• **ACTIVITY**: Word for word, restate the lines of the data below between those holding "The Y100M variant" and "## Step 4: E110L", inclusive; pictures do not belong in the copy.

• **PROVIDED ENTRIES**:
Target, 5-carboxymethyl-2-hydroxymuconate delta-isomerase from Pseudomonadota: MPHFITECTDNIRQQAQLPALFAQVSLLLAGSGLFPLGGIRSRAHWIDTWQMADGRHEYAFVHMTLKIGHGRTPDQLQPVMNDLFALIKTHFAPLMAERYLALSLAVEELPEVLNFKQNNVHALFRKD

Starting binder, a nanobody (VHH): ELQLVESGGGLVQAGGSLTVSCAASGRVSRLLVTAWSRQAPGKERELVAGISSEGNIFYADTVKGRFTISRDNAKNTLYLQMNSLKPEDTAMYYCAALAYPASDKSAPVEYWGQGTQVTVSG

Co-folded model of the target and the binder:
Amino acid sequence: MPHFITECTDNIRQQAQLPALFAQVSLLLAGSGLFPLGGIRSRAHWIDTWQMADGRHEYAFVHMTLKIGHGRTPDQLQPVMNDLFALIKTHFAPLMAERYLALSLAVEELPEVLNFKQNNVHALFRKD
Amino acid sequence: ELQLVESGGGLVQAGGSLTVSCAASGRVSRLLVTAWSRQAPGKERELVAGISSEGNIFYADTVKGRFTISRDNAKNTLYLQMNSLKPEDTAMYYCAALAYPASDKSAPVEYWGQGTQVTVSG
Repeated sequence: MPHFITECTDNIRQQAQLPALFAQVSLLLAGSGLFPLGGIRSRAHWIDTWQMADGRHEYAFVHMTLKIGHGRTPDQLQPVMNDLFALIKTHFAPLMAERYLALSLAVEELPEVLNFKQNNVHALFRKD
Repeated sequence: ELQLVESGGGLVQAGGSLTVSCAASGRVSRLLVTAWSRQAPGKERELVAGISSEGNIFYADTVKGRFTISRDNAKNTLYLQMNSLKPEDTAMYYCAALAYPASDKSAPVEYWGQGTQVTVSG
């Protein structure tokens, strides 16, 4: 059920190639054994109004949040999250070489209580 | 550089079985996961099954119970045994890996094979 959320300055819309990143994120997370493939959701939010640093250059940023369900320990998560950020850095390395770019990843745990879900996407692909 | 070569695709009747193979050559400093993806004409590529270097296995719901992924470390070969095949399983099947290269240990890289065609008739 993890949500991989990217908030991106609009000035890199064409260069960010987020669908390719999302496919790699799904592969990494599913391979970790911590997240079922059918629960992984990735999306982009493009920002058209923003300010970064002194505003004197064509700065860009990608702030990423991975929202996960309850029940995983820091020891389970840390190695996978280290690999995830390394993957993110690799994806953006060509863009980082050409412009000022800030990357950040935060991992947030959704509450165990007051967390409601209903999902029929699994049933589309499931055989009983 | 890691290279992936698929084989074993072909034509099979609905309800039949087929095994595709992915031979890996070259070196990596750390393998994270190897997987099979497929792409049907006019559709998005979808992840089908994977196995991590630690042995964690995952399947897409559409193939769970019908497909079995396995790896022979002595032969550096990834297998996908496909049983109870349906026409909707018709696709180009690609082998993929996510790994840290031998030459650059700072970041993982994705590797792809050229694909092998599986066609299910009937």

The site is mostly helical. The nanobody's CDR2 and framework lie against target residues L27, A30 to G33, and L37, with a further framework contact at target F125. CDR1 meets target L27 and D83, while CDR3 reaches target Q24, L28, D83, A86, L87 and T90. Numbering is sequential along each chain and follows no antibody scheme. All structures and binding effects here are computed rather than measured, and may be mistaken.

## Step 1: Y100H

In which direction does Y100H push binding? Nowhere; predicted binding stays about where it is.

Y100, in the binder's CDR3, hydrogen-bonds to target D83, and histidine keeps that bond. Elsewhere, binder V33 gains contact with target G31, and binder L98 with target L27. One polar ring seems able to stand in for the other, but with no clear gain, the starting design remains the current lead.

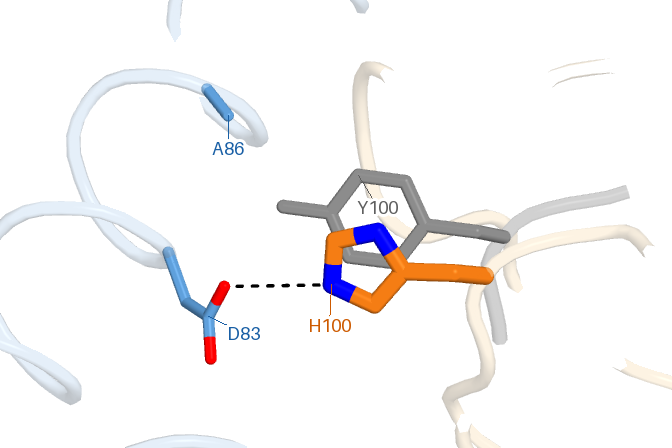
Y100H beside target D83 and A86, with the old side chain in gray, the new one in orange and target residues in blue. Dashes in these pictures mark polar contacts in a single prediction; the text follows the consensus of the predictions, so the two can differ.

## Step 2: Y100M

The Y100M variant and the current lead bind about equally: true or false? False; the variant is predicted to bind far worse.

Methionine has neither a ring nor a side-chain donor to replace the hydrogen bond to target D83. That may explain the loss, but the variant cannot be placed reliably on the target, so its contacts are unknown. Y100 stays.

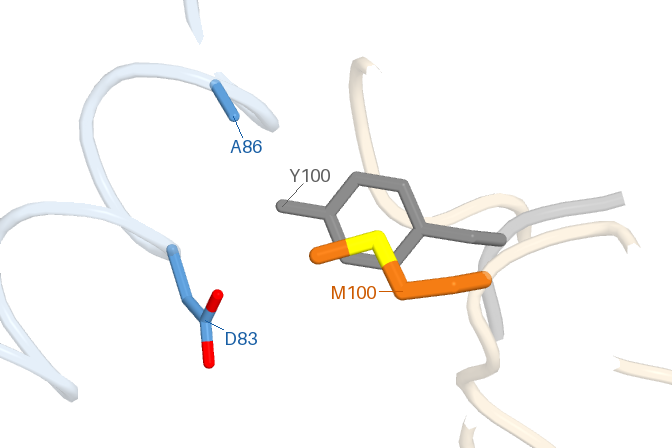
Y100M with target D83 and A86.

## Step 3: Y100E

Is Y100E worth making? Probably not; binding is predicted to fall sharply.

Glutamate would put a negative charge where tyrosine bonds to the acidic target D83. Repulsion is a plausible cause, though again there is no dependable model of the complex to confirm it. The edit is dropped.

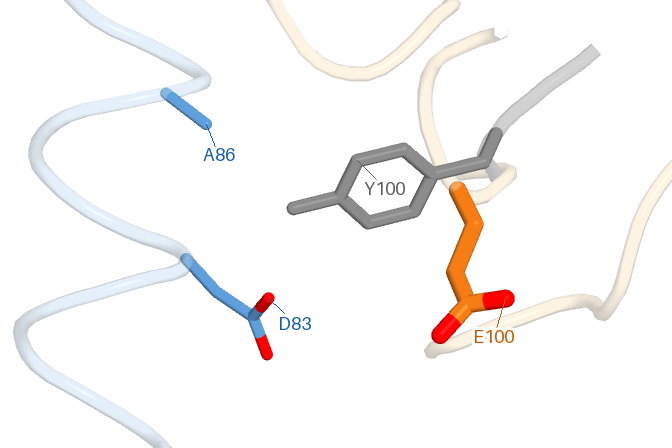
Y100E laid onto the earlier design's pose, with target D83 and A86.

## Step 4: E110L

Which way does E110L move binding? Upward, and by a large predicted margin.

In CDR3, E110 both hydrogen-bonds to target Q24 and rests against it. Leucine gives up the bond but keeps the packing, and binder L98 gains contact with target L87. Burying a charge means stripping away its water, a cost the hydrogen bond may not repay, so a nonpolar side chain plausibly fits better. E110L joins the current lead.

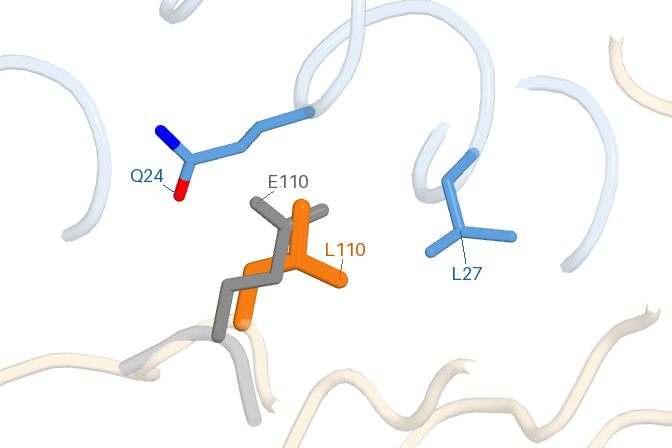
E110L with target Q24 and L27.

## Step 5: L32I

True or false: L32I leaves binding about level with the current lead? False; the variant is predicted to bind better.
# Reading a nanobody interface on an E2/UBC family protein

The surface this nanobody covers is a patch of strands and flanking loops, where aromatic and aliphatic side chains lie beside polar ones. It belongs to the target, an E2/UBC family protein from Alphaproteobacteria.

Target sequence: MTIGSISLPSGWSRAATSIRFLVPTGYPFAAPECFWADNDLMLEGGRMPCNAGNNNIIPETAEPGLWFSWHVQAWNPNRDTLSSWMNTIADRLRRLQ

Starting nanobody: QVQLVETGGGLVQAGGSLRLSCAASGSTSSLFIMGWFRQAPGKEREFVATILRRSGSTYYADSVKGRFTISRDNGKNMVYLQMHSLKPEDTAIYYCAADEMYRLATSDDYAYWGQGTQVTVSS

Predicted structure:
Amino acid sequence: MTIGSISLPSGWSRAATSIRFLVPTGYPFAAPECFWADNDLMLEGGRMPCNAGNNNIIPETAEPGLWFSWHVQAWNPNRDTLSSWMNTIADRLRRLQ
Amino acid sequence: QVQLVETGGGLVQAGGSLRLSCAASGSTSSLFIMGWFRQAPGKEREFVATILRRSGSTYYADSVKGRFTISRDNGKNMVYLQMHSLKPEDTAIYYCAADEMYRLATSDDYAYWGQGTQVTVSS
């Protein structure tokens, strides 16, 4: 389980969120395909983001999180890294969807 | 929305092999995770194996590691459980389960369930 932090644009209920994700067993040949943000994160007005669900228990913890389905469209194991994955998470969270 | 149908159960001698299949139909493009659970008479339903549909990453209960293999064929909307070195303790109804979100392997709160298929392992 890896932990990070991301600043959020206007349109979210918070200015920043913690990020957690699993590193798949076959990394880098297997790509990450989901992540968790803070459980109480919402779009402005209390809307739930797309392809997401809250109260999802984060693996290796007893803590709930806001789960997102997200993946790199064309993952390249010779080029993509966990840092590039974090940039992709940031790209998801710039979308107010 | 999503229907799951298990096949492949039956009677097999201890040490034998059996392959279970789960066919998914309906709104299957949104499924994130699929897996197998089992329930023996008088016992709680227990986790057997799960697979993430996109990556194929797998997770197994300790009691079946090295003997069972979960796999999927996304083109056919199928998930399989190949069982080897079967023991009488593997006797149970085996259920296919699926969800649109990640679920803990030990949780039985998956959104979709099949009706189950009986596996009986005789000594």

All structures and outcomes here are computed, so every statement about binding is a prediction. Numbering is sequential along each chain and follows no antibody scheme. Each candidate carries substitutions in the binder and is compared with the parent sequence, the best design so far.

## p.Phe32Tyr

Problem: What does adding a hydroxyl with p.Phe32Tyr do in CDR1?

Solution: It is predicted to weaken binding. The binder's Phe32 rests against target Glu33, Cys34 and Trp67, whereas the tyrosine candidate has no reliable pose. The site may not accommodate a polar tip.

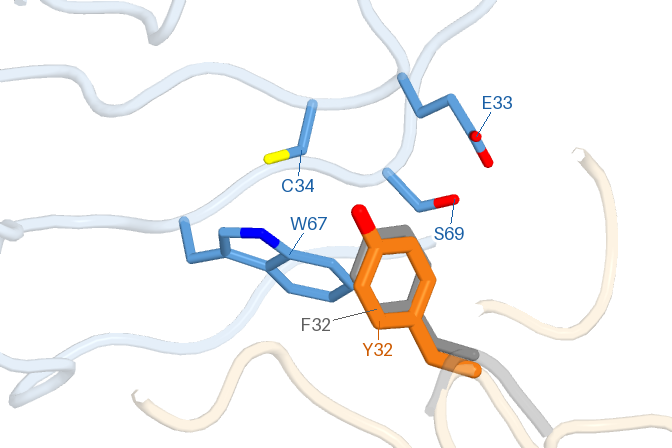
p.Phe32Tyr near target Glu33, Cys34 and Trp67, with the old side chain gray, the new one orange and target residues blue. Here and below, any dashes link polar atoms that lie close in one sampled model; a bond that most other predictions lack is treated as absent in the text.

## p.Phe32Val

• **RESULT BELOW**:
The Y100M variant and the current lead bind about equally: true or false? False; the variant is predicted to bind far worse.

Methionine has neither a ring nor a side-chain donor to replace the hydrogen bond to target D83. That may explain the loss, but the variant cannot be placed reliably on the target, so its contacts are unknown. Y100 stays.

Y100M with target D83 and A86.

## Step 3: Y100E

Is Y100E worth making? Probably not; binding is predicted to fall sharply.

Glutamate would put a negative charge where tyrosine bonds to the acidic target D83. Repulsion is a plausible cause, though again there is no dependable model of the complex to confirm it. The edit is dropped.

Y100E laid onto the earlier design's pose, with target D83 and A86.

## Step 4: E110L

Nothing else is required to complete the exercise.